About this task:
Pictures excluded, retype the lines from the one containing "I68→T and P64→A" through the last line of the data below, both included.

[Collection entries]
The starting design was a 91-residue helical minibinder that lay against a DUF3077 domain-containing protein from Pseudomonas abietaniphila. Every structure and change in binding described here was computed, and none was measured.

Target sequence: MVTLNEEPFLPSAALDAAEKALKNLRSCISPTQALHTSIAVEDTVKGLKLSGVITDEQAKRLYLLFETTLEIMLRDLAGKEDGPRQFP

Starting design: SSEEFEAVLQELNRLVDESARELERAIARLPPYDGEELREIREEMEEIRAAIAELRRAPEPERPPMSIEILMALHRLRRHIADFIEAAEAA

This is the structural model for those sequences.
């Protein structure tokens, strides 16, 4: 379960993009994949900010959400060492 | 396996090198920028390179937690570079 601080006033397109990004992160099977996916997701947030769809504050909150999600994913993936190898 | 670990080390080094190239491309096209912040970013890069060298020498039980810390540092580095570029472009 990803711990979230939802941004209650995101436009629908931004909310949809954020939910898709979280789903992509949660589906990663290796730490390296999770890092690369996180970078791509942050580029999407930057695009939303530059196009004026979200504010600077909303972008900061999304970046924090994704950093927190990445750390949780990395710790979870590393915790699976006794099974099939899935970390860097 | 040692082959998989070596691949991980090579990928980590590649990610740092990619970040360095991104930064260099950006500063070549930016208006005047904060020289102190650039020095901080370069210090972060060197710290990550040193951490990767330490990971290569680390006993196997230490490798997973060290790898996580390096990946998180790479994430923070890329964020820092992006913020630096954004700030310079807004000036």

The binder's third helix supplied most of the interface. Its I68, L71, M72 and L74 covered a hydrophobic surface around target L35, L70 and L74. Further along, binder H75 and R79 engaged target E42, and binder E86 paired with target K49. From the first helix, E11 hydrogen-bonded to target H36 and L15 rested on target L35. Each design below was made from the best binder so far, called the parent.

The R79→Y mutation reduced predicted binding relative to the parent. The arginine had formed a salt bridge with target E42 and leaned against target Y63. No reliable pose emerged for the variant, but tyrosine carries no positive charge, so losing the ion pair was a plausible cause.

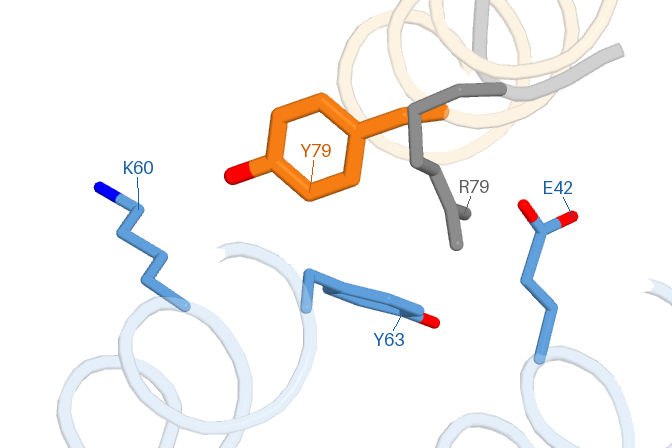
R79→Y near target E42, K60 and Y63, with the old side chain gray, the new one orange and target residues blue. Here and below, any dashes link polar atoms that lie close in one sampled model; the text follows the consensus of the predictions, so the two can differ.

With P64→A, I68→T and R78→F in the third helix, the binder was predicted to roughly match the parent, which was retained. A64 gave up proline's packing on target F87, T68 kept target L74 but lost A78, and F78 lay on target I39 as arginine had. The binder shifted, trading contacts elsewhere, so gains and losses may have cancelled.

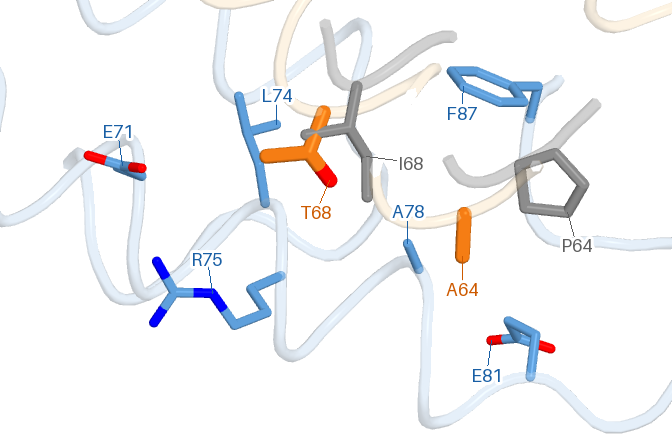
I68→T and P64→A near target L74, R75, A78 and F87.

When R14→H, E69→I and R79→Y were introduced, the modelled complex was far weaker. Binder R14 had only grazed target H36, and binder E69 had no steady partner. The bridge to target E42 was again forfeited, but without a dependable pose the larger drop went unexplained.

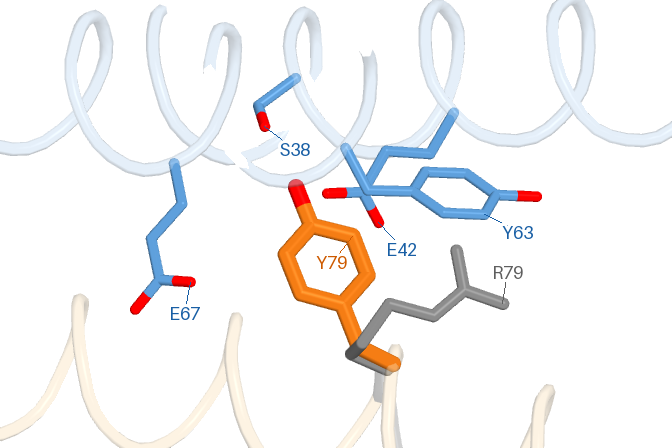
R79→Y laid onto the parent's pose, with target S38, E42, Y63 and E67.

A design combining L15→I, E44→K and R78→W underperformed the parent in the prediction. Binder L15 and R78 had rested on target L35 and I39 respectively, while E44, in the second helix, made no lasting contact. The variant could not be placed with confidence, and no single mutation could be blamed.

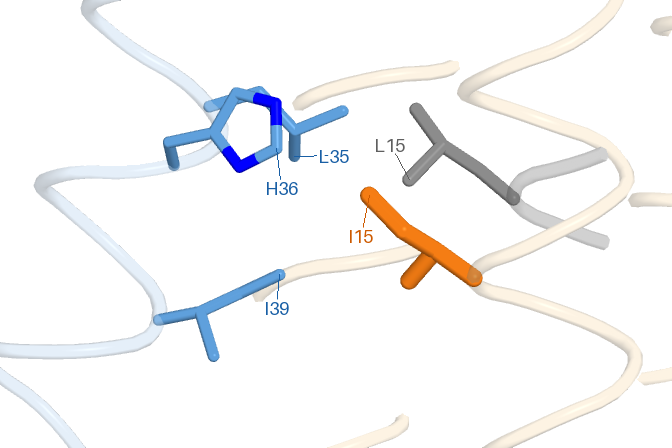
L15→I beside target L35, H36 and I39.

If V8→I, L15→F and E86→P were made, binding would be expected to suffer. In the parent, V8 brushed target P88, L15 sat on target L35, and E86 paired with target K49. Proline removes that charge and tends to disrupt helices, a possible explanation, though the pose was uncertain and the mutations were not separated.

Task answer:
I68→T and P64→A near target L74, R75, A78 and F87.

When R14→H, E69→I and R79→Y were introduced, the modelled complex was far weaker. Binder R14 had only grazed target H36, and binder E69 had no steady partner. The bridge to target E42 was again forfeited, but without a dependable pose the larger drop went unexplained.

R79→Y laid onto the parent's pose, with target S38, E42, Y63 and E67.

A design combining L15→I, E44→K and R78→W underperformed the parent in the prediction. Binder L15 and R78 had rested on target L35 and I39 respectively, while E44, in the second helix, made no lasting contact. The variant could not be placed with confidence, and no single mutation could be blamed.

L15→I beside target L35, H36 and I39.

If V8→I, L15→F and E86→P were made, binding would be expected to suffer. In the parent, V8 brushed target P88, L15 sat on target L35, and E86 paired with target K49. Proline removes that charge and tends to disrupt helices, a possible explanation, though the pose was uncertain and the mutations were not separated.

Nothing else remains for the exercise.